(YOUR OBJECTIVE)
All lines from the entries below that contain the string "acetyltransferase" should be copied out.

*** INFORMATION GIVEN Section Begins ***

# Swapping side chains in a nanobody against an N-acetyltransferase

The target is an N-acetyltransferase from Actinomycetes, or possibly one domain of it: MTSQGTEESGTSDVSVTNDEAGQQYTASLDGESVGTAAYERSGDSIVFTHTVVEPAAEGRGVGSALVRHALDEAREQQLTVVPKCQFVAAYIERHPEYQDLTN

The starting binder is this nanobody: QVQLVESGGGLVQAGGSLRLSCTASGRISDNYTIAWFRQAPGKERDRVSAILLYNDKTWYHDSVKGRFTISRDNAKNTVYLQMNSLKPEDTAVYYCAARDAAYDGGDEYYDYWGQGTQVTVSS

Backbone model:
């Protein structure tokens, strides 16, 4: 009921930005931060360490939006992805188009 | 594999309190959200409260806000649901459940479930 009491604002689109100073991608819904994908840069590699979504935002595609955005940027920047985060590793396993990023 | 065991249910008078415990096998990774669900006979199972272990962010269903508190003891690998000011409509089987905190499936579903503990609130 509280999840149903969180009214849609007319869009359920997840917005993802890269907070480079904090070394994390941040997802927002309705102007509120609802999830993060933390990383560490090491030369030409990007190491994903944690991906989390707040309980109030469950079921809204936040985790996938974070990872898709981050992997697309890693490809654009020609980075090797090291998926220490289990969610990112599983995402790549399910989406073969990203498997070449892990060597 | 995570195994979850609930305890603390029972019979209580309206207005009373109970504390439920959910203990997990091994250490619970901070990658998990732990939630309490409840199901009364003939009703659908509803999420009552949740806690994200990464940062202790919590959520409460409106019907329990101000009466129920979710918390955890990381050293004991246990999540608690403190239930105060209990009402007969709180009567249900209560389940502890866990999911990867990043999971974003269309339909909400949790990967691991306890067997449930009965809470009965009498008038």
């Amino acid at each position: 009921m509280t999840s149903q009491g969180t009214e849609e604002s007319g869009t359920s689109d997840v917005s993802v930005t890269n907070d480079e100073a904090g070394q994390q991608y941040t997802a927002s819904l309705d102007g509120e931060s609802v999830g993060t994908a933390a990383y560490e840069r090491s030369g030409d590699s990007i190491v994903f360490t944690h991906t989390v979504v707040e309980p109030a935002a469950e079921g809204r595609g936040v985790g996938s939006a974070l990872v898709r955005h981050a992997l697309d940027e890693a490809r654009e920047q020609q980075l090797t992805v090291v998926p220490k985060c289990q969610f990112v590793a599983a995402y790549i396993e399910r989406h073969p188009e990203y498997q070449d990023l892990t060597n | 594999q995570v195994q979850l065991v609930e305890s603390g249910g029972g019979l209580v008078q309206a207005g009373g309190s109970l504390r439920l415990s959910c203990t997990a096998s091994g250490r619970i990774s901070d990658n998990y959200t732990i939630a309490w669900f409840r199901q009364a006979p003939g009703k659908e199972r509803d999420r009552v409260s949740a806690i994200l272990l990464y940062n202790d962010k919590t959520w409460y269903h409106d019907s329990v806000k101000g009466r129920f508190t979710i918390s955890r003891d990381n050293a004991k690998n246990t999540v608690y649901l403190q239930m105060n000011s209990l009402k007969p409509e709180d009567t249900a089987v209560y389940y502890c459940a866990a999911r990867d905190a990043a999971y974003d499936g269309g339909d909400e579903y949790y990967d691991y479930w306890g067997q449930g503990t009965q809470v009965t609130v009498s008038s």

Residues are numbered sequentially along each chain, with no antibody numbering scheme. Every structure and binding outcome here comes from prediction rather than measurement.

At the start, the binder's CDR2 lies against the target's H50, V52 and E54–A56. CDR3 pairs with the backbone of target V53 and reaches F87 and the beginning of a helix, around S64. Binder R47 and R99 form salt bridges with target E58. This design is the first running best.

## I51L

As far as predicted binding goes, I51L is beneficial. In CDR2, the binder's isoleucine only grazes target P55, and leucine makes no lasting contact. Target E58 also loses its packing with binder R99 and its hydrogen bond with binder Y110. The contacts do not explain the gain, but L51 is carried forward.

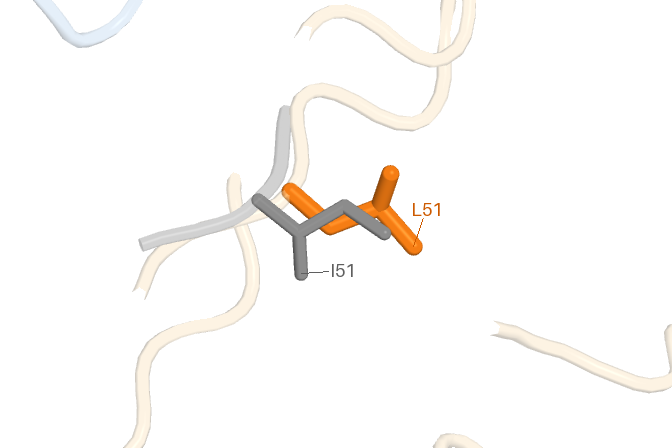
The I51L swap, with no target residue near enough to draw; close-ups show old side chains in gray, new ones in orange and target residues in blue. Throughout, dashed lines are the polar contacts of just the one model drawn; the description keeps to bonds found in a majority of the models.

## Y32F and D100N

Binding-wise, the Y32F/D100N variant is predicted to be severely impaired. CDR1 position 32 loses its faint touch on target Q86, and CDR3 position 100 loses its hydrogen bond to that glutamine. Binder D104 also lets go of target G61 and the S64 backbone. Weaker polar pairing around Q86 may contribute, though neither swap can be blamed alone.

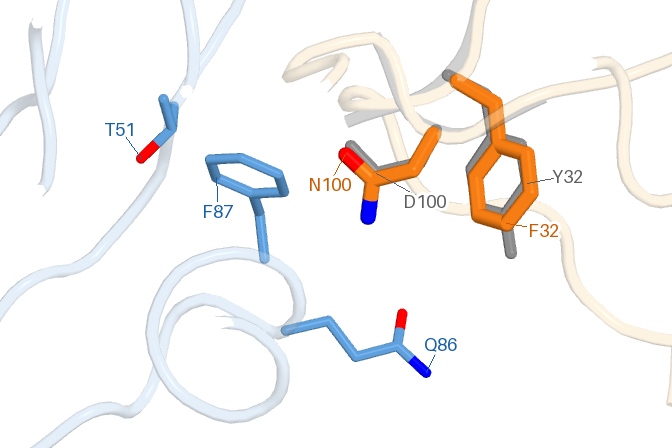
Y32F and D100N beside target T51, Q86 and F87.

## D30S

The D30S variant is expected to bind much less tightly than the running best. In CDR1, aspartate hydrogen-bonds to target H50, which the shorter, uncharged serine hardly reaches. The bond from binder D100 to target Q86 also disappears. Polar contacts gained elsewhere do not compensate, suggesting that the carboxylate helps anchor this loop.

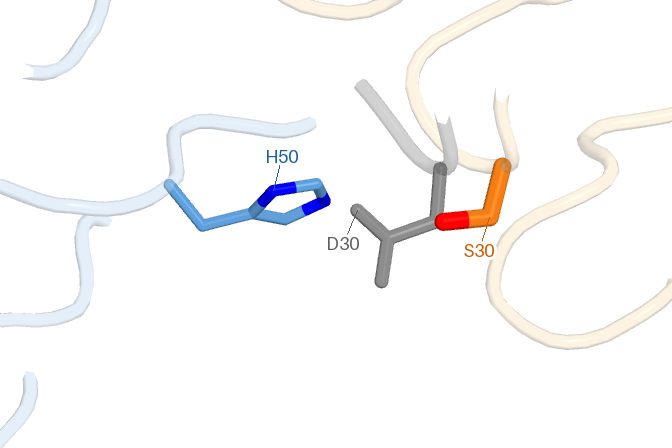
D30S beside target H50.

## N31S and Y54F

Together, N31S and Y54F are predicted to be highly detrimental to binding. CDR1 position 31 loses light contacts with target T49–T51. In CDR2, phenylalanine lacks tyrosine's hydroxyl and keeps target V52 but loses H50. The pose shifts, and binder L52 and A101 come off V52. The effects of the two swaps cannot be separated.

*** INFORMATION GIVEN Section Ends ***

(WRITTEN SOLUTION)
# Swapping side chains in a nanobody against an N-acetyltransferase
The target is an N-acetyltransferase from Actinomycetes, or possibly one domain of it: MTSQGTEESGTSDVSVTNDEAGQQYTASLDGESVGTAAYERSGDSIVFTHTVVEPAAEGRGVGSALVRHALDEAREQQLTVVPKCQFVAAYIERHPEYQDLTN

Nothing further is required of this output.